╭──
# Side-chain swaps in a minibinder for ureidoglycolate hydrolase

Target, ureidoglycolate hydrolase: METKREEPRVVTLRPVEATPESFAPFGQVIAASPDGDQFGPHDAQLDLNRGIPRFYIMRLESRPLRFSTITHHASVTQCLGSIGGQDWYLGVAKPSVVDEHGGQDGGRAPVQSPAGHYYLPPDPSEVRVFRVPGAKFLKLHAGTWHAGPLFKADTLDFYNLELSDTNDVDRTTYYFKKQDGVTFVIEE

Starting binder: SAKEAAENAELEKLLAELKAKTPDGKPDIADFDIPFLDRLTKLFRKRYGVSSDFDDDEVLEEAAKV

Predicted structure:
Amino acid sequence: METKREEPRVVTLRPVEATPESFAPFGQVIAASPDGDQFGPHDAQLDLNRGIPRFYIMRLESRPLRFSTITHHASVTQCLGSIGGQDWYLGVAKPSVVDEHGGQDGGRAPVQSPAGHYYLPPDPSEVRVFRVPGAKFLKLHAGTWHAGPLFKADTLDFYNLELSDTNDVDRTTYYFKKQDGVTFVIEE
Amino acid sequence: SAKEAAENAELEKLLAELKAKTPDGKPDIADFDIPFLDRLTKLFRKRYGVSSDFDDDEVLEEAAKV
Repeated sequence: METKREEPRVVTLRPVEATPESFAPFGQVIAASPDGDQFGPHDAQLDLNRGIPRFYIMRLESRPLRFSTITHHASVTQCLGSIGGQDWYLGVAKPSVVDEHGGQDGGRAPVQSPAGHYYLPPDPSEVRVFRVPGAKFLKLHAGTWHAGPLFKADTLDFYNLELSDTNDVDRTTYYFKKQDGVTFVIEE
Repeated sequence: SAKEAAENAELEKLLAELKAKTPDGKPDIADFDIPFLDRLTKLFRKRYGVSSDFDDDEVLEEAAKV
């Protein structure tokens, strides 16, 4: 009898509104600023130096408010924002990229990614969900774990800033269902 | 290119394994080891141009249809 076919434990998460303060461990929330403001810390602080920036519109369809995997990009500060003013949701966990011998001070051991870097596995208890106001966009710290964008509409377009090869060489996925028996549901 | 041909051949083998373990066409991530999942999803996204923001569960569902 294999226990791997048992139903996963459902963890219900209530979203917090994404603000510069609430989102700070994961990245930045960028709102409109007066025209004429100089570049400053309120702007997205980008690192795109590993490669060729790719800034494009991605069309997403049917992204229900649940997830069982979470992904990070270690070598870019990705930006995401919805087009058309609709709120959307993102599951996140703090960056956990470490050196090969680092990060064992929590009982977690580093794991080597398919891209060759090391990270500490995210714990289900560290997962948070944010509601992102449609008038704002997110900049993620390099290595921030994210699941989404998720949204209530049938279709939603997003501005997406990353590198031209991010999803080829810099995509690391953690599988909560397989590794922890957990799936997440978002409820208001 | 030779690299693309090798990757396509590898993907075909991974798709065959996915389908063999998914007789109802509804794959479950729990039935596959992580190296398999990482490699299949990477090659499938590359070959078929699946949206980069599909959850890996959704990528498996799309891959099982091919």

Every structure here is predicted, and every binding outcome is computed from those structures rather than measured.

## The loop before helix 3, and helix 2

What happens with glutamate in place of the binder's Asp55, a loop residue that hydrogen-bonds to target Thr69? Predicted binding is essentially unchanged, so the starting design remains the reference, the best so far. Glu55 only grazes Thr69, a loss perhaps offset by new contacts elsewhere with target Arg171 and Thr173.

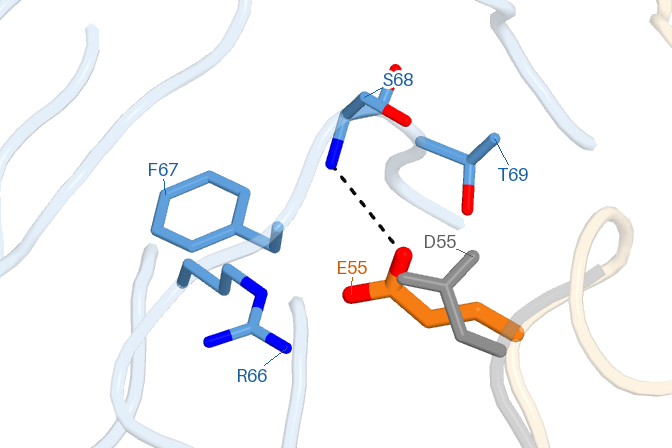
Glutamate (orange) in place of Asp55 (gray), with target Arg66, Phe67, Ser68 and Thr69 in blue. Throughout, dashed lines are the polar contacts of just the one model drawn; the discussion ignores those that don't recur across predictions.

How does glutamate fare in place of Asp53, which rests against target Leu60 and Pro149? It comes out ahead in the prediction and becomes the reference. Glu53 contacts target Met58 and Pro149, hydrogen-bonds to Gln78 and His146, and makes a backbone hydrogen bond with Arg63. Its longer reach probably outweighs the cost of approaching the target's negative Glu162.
╰──
> _PROMPT_
If a line in the data holds the string "binding", copy that line.

> _SOLUTION TO THE PROBLEM_
Every structure here is predicted, and every binding outcome is computed from those structures rather than measured.
What happens with glutamate in place of the binder's Asp55, a loop residue that hydrogen-bonds to target Thr69? Predicted binding is essentially unchanged, so the starting design remains the reference, the best so far. Glu55 only grazes Thr69, a loss perhaps offset by new contacts elsewhere with target Arg171 and Thr173.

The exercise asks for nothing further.